Somebody remake Dirty Rotten Scoundrels but the Big Grift at the end is running the IOC or FIFA.

The end gag would be our heroes making off in a Rolls laden with dollar-sign bags of cash and jewels and Matisseseses and waving goodbye to the marks as they tear off down the road. Then, as the dust settles around the still-waving marks, one leans over to the other and says, "Wow, we really got off cheap this time!"
posted by Alvy Ampersand at 1:50 PM on May 16, 2016 [3 favorites]


Do gold medals translate to big money for most athletes? If not, the desire to win one by cheating baffles me. Doesn't that carry secret shame?


Short answer, yes.
In addition to straight payouts from national federations for medal-winners, there's money, sometimes a lot, to be made from corporate sponsorships from the likes of Nike, adidas and Gatorade or the equipment-manufacturers in your particular niche sport.
posted by stargell at 2:21 PM on May 16, 2016 [1 favorite]
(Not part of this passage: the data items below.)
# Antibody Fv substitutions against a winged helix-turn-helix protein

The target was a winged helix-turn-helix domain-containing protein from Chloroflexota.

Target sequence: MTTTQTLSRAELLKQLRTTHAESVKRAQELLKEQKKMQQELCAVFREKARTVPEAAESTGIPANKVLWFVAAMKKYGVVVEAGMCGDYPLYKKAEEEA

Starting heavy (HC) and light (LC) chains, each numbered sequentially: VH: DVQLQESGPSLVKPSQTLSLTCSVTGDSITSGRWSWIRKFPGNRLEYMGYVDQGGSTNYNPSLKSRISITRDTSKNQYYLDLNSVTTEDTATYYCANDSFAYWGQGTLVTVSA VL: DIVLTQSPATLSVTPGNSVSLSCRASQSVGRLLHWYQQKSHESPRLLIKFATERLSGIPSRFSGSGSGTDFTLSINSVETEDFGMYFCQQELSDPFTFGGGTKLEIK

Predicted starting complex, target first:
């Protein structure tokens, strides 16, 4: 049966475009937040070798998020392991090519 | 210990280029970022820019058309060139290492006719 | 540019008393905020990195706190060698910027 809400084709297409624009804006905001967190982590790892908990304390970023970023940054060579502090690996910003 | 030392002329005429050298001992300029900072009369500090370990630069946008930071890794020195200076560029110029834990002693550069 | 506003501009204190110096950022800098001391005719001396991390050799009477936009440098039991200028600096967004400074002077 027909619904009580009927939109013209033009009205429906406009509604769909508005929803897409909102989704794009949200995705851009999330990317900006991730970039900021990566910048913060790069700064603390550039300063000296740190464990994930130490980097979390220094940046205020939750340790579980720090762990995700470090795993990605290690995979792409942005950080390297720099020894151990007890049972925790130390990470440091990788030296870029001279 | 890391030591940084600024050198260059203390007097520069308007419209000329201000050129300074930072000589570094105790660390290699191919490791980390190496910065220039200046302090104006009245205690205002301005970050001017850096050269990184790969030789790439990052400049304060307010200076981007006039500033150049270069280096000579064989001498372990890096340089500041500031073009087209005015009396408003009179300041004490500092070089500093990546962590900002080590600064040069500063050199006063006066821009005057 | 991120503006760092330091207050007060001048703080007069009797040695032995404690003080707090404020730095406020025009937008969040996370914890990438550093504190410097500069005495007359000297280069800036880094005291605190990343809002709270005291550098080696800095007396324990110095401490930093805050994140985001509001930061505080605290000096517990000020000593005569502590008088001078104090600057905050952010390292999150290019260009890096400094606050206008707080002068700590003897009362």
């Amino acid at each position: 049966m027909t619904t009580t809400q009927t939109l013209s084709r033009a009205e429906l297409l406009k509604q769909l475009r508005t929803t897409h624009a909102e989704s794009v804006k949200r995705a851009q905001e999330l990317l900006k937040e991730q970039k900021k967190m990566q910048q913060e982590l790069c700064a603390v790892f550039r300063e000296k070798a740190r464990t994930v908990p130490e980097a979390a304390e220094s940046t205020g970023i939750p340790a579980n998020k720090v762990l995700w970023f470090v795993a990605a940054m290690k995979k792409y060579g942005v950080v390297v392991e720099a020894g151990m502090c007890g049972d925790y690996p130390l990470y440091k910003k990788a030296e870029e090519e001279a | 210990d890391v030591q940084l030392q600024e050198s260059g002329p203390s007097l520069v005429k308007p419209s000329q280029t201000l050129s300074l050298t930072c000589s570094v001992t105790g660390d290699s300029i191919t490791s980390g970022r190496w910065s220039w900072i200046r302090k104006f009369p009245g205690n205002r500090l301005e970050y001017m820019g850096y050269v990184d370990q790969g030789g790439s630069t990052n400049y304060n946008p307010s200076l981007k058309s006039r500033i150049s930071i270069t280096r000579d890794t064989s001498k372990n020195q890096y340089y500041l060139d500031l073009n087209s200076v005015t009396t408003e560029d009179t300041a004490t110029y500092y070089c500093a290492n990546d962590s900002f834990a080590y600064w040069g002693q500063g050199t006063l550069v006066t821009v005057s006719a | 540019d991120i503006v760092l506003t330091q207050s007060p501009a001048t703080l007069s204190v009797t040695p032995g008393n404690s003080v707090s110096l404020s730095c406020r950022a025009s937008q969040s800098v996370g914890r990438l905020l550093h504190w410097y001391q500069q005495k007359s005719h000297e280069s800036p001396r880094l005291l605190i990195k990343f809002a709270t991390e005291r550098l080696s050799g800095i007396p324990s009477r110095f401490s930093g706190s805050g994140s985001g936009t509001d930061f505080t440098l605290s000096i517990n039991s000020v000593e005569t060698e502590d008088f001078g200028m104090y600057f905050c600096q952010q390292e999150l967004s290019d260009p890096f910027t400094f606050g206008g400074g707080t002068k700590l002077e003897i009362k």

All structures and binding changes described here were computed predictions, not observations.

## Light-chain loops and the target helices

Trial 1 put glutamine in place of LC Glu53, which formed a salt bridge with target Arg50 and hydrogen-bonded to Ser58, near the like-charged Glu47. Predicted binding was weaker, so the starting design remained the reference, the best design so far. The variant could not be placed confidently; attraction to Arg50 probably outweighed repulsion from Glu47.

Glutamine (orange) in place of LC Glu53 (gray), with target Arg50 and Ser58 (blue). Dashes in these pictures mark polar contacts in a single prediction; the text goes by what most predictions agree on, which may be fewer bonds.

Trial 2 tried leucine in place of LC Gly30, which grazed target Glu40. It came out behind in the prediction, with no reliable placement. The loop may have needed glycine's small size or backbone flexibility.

Srboisvert, I'm sure Tinder will gladly bridge that particular gap in the traditional Olympic experience.

The London Olympics crashed Grindr.
posted by feckless fecal fear mongering at 2:25 PM on May 16, 2016


The USSR? Trabants?

Did I stumble into 1975?
posted by Ray Walston, Luck Dragon at 4:01 PM on May 16, 2016 [2 favorites]


I think athletes should be allowed all the performance-enhancing drugs they want but before every event they are all injected with a massive dose of performance-diminishing drugs to even it out.
posted by um at 6:27 PM on May 16, 2016 [1 favorite]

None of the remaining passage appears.